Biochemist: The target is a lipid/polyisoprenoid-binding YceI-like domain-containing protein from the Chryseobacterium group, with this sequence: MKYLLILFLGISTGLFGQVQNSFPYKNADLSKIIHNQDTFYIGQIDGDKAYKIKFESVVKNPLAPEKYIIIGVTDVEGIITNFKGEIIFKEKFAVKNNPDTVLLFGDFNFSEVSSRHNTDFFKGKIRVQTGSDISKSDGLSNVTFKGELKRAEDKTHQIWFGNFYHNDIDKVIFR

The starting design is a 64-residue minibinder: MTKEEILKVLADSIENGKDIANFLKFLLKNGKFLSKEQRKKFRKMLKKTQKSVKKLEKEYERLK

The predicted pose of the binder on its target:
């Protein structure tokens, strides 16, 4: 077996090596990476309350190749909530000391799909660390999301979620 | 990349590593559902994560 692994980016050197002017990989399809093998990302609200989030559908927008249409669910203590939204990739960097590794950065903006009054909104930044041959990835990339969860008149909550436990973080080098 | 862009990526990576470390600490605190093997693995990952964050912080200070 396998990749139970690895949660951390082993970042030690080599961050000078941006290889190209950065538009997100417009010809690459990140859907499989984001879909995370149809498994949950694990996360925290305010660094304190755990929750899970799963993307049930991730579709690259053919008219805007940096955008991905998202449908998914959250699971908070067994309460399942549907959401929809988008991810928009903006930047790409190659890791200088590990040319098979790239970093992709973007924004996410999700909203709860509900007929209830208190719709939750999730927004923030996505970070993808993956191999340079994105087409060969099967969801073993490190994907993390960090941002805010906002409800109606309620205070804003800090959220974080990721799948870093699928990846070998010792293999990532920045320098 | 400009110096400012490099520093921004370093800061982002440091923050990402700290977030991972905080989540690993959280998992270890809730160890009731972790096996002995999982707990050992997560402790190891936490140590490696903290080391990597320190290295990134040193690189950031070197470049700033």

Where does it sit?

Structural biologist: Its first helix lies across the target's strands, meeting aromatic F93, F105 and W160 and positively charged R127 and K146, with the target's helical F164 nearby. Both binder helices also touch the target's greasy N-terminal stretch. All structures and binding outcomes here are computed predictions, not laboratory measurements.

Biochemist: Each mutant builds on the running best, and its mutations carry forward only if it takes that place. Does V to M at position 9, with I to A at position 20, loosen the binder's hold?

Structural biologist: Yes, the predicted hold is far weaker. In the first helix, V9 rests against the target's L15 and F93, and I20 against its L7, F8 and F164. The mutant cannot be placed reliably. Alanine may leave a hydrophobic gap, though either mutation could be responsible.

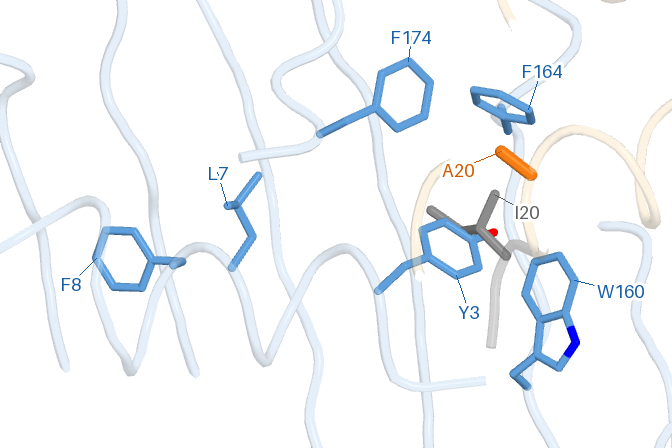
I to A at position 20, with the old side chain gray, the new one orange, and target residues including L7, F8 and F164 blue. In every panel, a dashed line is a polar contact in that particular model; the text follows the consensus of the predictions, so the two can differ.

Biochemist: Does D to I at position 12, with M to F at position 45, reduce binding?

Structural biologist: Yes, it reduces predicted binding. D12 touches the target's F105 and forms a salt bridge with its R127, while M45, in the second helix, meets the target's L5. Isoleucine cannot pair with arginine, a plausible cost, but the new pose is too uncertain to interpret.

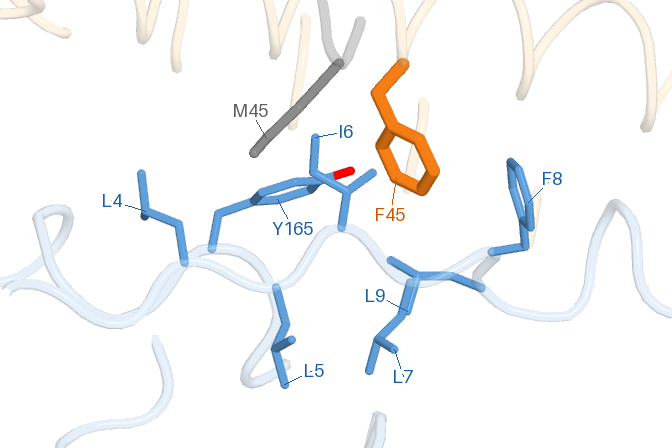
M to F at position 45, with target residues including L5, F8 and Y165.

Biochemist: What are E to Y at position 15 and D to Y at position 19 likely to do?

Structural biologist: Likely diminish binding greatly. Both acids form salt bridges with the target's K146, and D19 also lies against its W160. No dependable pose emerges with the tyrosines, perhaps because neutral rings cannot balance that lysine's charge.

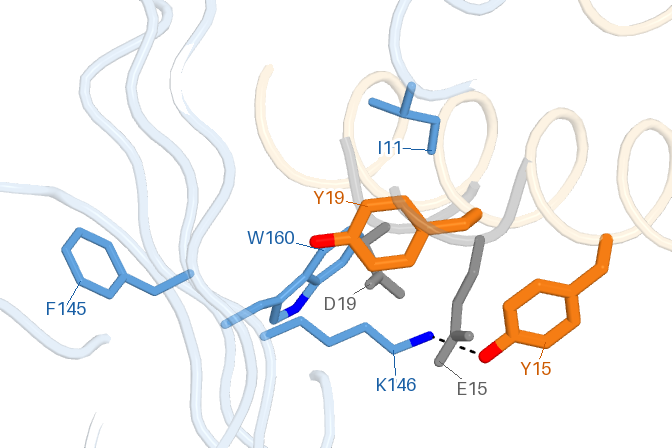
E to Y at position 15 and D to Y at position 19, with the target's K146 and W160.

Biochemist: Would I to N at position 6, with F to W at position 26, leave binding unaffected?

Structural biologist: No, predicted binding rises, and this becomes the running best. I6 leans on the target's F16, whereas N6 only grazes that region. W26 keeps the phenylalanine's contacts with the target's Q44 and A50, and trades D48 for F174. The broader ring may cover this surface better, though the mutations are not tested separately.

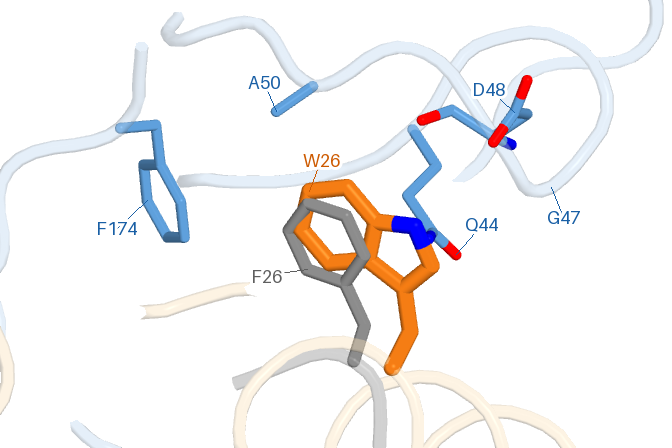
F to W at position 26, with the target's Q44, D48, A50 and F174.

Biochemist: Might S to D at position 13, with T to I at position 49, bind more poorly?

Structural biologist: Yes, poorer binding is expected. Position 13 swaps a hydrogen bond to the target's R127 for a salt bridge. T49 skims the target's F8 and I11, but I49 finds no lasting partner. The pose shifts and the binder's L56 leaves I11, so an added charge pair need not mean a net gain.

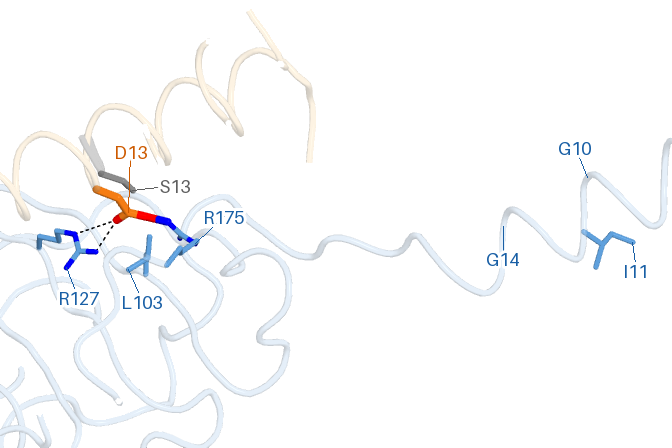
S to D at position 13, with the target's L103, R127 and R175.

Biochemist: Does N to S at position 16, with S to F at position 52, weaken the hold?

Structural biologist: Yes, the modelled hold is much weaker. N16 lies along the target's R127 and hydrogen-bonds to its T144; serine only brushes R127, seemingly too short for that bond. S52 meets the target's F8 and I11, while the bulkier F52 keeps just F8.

.....

WHAT THE EXERCISE ASKS. Write out, word for word, all lines from the line that holds "Biochemist: Does N" through the last line of the listing, with both end lines kept.

WRITTEN REPLY.
Biochemist: Does N to S at position 16, with S to F at position 52, weaken the hold?

Structural biologist: Yes, the modelled hold is much weaker. N16 lies along the target's R127 and hydrogen-bonds to its T144; serine only brushes R127, seemingly too short for that bond. S52 meets the target's F8 and I11, while the bulkier F52 keeps just F8.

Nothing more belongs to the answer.